The web is no longer just a disruptive technology: it has become a disruptive paradigm, a cultural mindset.

This video of Gary Hamel is interesting. He responds to a very long question by immediately focusing on "the management architecture, not the IT architecture".

He outlines how the traditional management paradigm is a top-down center-to-end architecture. To make organizations adaptable, innovative and engaging, they need to become more like the web with its bottom-up end-to-end architecture.

The new generations entering the work force already carry with them the cultural dna, and the technological expectations, shaped by growing up on the web. They expect a meritocratic organizational environment where ideas are judged on their merits, not on the basis of the positional power of the people pushing them.

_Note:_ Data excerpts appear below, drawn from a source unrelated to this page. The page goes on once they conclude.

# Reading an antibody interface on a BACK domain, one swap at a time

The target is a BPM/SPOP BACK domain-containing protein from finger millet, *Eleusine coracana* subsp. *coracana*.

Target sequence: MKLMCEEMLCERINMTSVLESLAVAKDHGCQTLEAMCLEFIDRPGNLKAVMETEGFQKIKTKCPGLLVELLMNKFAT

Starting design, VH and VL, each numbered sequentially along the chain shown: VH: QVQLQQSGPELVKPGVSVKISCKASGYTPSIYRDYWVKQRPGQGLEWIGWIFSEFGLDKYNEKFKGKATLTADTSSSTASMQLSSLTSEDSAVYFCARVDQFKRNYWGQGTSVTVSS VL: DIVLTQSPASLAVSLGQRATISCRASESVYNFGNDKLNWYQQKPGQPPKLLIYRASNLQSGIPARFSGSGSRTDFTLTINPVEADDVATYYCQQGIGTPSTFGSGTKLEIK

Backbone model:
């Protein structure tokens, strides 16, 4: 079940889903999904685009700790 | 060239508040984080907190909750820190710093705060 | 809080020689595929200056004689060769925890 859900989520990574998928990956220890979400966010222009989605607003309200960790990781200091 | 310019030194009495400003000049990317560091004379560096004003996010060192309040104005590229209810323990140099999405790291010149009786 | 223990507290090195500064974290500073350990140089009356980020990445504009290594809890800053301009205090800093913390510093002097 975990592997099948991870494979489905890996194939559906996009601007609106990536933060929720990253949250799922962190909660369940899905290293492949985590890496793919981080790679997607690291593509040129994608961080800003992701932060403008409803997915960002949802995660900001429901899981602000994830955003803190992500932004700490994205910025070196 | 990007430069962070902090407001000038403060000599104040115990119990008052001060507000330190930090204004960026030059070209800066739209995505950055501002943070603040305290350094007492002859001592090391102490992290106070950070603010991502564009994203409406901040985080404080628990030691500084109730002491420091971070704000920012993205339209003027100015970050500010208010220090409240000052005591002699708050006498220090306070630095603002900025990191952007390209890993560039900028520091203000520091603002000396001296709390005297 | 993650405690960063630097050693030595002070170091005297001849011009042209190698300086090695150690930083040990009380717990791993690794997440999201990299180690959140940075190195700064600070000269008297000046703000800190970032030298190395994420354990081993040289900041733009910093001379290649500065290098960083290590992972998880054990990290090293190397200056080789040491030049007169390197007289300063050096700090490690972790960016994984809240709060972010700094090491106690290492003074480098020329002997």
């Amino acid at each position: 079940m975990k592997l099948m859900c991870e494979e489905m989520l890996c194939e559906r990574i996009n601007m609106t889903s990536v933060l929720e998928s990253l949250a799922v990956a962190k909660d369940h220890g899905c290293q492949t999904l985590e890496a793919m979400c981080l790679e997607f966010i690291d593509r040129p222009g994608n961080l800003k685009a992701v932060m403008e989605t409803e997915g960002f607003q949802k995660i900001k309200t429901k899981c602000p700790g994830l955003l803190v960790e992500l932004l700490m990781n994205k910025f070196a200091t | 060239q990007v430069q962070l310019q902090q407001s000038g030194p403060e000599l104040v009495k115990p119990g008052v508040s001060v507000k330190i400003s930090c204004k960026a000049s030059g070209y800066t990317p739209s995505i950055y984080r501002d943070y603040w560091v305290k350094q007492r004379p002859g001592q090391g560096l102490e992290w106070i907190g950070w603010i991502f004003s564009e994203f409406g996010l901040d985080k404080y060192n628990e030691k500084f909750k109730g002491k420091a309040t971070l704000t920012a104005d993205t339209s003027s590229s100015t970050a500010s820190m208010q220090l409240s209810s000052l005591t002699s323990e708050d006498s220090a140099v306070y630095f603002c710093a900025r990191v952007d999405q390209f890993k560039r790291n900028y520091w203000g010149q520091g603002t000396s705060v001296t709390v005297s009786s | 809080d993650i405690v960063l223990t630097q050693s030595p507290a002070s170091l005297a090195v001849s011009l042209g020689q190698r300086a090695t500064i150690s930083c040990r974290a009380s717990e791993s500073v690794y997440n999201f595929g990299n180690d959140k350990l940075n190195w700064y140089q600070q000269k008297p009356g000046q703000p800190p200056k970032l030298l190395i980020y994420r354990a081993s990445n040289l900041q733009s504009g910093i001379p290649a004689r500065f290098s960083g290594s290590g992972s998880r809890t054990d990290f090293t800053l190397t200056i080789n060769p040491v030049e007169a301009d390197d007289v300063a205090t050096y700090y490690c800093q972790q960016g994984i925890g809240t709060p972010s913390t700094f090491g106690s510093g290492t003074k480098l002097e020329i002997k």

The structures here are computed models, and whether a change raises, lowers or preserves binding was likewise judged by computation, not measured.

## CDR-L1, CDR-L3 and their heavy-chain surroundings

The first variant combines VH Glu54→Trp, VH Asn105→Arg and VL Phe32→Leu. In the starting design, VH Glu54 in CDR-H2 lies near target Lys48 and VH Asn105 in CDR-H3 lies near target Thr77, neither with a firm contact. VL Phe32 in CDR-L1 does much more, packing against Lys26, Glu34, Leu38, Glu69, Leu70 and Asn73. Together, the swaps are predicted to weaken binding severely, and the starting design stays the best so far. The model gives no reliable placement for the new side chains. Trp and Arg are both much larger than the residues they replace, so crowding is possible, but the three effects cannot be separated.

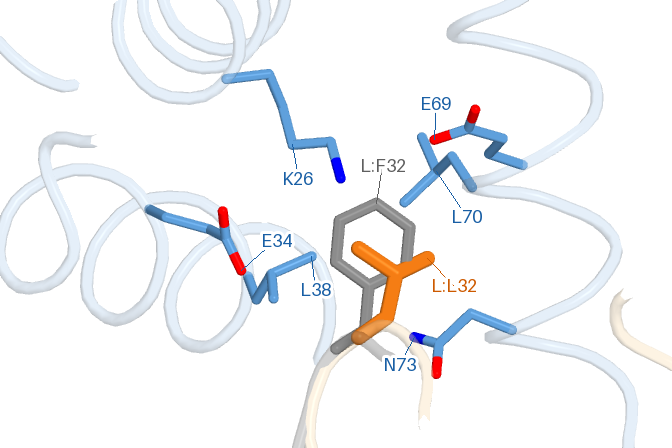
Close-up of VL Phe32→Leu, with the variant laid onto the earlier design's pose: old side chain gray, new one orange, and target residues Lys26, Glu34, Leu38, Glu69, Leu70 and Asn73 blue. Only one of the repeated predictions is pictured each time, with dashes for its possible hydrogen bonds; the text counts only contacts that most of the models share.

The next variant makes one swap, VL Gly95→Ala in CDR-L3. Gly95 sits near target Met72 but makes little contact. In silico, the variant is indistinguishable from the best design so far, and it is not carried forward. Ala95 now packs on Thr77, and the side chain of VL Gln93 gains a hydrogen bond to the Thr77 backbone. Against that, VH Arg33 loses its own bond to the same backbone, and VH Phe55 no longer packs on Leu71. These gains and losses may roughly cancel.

The bottom line is that social media is about much more than just technology, or communications.

A cultural upgrade

Organizations are facing tremendous external pressures to become more adaptable and agile. While these forces are driven by technological innovation, they have transcended the technology field and have become strategic drivers by themselves.

On top of that, people working in organizations are adapting to, and growing up in, this innovative media environment and carry changing expectations about the very essence of how work processes should be structured, with them on their daily commute.

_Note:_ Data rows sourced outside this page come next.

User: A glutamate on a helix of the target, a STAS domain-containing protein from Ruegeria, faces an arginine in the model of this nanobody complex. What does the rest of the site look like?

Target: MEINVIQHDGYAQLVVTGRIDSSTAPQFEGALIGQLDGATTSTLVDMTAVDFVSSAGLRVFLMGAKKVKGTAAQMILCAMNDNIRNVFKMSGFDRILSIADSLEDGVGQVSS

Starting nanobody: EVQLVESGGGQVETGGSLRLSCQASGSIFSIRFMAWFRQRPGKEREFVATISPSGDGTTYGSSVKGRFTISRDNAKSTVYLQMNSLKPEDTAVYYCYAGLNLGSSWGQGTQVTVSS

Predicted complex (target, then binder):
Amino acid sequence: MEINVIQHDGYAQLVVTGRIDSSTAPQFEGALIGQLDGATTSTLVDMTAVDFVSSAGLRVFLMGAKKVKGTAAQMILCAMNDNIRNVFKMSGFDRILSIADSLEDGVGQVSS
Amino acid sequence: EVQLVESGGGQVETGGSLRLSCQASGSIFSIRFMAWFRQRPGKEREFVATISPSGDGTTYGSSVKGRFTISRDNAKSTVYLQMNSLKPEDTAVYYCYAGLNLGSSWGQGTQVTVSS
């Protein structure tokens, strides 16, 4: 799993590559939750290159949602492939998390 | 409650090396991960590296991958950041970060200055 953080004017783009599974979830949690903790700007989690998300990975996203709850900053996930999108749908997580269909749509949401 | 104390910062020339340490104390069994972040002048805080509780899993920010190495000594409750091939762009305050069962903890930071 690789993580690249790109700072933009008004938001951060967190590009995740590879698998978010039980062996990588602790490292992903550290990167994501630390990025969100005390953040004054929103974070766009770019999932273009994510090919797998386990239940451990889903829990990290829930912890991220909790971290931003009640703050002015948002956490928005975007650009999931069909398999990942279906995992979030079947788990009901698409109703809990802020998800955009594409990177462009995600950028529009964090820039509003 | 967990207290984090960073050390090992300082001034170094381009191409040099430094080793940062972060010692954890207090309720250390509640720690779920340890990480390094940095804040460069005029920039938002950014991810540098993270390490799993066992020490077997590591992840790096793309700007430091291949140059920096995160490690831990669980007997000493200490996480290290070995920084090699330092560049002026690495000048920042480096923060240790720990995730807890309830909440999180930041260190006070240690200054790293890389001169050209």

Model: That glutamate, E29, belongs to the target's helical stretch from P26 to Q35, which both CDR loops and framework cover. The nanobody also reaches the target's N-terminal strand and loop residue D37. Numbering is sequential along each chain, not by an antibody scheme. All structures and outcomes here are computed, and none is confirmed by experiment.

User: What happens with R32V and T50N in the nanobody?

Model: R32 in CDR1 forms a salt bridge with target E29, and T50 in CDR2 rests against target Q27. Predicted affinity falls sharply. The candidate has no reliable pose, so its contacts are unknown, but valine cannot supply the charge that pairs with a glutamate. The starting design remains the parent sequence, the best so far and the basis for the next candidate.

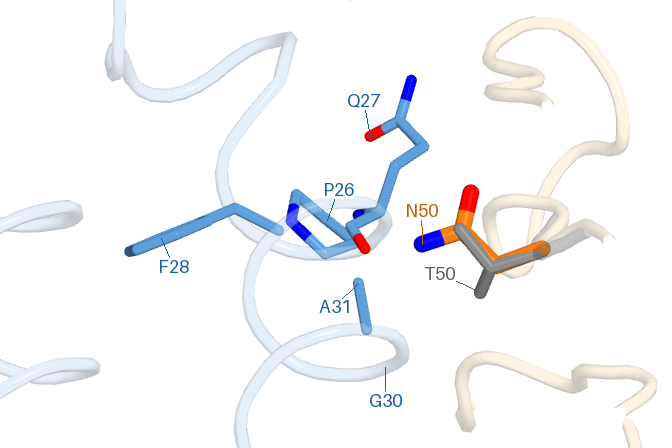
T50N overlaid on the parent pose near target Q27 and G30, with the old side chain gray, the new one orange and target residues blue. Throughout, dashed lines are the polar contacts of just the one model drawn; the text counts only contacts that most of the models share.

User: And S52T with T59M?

Regarding social media as just a toolset to be adopted, misses the point. Yes you need to adopt the toolset, but not because it stops there: you need to adopt the social media mindset that is encoded into those tools.

In cyberpunk terms: this is not just software, it's a wetware upgrade. The social web changes how people think, and it enables organizations to change the fabric of their value-added processes from static and linear to flexible and networked.